Using the phage cocktail boosted the preparation’s lytic effectiveness and in addition greatly decreased the phage-resistant form generation risks. Bacteriophage tail proteins showed similarities to bacteriophage proteins with recognized peptidoglycan hydrolase, hyaluronate lyase, and endosialidase domains which degrade polysaccharides.

The titers produced by phage growth within the liquid medium demonstrated that the phages could successfully restrict the event of Klebsiella pneumoniae cultures while also indicating sufficient viral production to realize high concentrations for the ultimate culture evaluation.

The bacteriophage lysis in vitro demonstrated that the chosen bacteriophage cocktail could successfully lyse the K. pneumoniae Kl 315 strain planktonic cells and destroy tiny microcolonies adhering to the glass surface.

After incubating for 48-72 hours, the researchers observed cell clusters and chain formation on top of things slides, common to all bacterial biofilms, whereas only individual cells and tiny colonies were found on the slides to which the bacteriophages were added. 

The antibiofilm activities of the bacteriophage cocktail and the vB_KpnP_FZ12 phage were comparable.
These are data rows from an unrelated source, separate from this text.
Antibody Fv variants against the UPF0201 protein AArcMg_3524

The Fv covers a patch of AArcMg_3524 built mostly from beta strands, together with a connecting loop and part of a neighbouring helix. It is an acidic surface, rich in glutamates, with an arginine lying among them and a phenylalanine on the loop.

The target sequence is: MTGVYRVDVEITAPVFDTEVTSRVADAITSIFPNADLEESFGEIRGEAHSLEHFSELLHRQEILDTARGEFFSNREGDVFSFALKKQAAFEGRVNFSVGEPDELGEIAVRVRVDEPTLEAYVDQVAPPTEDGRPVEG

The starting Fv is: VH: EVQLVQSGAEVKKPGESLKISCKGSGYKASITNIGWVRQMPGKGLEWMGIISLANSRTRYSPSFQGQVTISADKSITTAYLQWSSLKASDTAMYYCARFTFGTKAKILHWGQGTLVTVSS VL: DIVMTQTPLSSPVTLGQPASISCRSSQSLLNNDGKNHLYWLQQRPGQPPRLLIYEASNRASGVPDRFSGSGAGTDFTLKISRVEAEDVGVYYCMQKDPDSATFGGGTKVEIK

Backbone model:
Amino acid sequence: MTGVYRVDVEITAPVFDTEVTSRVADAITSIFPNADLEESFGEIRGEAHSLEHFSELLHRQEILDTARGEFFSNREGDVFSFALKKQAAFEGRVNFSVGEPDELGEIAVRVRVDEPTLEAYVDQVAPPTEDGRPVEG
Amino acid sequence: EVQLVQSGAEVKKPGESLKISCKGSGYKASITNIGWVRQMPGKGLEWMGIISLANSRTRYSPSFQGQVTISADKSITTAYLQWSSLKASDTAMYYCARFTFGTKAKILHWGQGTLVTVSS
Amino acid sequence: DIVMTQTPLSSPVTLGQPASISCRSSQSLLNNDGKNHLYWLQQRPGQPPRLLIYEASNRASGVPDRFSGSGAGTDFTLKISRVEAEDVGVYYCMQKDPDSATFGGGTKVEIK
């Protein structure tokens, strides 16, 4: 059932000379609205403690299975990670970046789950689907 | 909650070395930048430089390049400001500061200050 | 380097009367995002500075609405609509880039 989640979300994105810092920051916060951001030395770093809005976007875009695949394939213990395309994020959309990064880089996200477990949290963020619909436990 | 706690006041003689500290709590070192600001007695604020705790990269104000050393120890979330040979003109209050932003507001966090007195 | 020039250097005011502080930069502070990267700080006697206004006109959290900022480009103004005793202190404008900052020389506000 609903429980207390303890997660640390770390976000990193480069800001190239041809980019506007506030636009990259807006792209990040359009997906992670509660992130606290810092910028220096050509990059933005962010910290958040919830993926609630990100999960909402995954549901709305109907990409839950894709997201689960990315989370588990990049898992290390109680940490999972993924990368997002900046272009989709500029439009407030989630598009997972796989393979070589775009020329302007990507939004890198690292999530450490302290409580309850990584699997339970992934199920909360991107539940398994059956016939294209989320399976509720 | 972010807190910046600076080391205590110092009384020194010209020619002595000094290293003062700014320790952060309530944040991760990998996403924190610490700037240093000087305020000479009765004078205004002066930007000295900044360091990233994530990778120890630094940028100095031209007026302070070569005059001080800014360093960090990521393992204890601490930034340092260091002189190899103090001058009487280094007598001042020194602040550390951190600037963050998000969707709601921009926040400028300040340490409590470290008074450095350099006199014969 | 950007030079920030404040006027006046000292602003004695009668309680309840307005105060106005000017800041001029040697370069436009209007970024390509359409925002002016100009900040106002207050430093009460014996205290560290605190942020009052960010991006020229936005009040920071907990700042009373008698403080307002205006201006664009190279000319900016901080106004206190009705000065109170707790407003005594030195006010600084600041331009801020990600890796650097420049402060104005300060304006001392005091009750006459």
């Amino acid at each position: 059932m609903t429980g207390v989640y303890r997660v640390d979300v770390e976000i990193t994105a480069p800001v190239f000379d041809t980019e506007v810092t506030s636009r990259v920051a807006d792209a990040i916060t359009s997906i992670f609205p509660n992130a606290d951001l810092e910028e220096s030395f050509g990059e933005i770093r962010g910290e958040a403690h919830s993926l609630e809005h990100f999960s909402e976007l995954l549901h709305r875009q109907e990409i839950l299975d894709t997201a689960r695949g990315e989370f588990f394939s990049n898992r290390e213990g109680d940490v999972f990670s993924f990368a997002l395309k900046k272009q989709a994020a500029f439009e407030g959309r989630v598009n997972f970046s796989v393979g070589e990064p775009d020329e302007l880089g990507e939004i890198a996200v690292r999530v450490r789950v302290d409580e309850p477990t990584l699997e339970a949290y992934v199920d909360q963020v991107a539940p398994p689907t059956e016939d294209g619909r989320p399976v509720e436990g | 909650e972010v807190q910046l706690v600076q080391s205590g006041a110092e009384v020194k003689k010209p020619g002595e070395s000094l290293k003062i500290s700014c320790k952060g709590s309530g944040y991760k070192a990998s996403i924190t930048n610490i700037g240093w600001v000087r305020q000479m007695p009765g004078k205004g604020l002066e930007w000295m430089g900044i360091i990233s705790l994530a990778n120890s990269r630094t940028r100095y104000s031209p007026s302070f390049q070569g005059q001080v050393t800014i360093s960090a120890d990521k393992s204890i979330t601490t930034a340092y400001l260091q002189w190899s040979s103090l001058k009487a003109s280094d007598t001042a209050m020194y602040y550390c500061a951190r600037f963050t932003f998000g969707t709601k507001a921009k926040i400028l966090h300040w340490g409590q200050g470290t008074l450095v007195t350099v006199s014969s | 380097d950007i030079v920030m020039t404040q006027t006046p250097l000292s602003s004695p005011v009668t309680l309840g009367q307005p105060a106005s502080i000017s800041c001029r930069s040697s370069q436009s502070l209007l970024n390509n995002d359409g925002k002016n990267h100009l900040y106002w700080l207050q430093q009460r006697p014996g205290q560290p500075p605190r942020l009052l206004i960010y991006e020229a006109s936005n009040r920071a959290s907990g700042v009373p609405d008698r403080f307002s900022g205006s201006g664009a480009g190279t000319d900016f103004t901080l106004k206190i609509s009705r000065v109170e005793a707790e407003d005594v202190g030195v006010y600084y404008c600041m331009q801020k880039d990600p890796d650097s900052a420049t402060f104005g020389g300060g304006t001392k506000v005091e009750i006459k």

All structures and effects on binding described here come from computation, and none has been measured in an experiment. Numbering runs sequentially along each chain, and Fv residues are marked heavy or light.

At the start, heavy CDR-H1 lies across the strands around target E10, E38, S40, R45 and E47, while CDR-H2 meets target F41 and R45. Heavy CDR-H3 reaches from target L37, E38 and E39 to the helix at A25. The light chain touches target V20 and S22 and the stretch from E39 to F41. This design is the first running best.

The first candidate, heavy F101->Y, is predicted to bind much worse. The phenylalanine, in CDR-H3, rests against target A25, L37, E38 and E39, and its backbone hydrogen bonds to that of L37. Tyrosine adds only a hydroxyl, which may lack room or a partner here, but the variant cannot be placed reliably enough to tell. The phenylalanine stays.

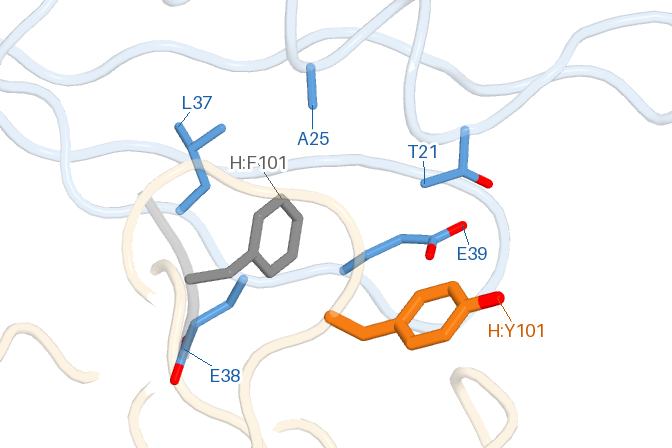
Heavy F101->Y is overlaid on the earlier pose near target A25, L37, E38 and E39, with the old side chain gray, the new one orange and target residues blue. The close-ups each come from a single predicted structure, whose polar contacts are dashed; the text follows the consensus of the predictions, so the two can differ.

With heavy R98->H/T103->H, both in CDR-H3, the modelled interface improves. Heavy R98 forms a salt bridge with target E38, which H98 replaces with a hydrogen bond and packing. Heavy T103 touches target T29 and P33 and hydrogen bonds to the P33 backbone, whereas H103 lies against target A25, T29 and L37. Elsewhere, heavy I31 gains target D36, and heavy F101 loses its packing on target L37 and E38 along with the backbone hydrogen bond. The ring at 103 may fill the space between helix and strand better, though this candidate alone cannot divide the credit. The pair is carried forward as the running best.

Scanning electron microscopy yielded similar results. The outcomes showed that single-phage and three-phage combos with depolymerase activity were successful at controlling antibiotic-resistant K. pneumoniae biofilms.

Complete lysis of K. pneumonia didn’t occur; nevertheless, lysis is difficult to realize using bacteriophages since more intricate pathways regulating bacterial lysis exist even between lytic phages and bacteria, including hibernation, quorum sensing, and transient resistance.

Researchers have discovered naturally vulnerable but phenotypically antimicrobial-resistant bacterial subpopulations; the existence of persistent bacteria within the microbial community might also impact phage infection.

Conclusions

Overall, the study findings showed that the bacteriophage cocktail could successfully disrupt Klebsiella pneumoniae biofilms.

Regardless that a bacteriophage was as effective because the triple-bacteriophage cocktail in disrupting biofilms, bacteriophage combos are advocated for therapeutic use to stop resistance to bacteriophages and improve bacteriolytic effects by widening the range of phage hosts and expanding the goal pathogen spectrum.

The findings emphasized the potential for using the chosen phage cocktail within the early-stage treatment of varied medical devices to avoid biofilm development. In those circumstances where full eradication of biofilms and bacterial colonization is required, combined phage-antibiotic treatment could also be a viable option.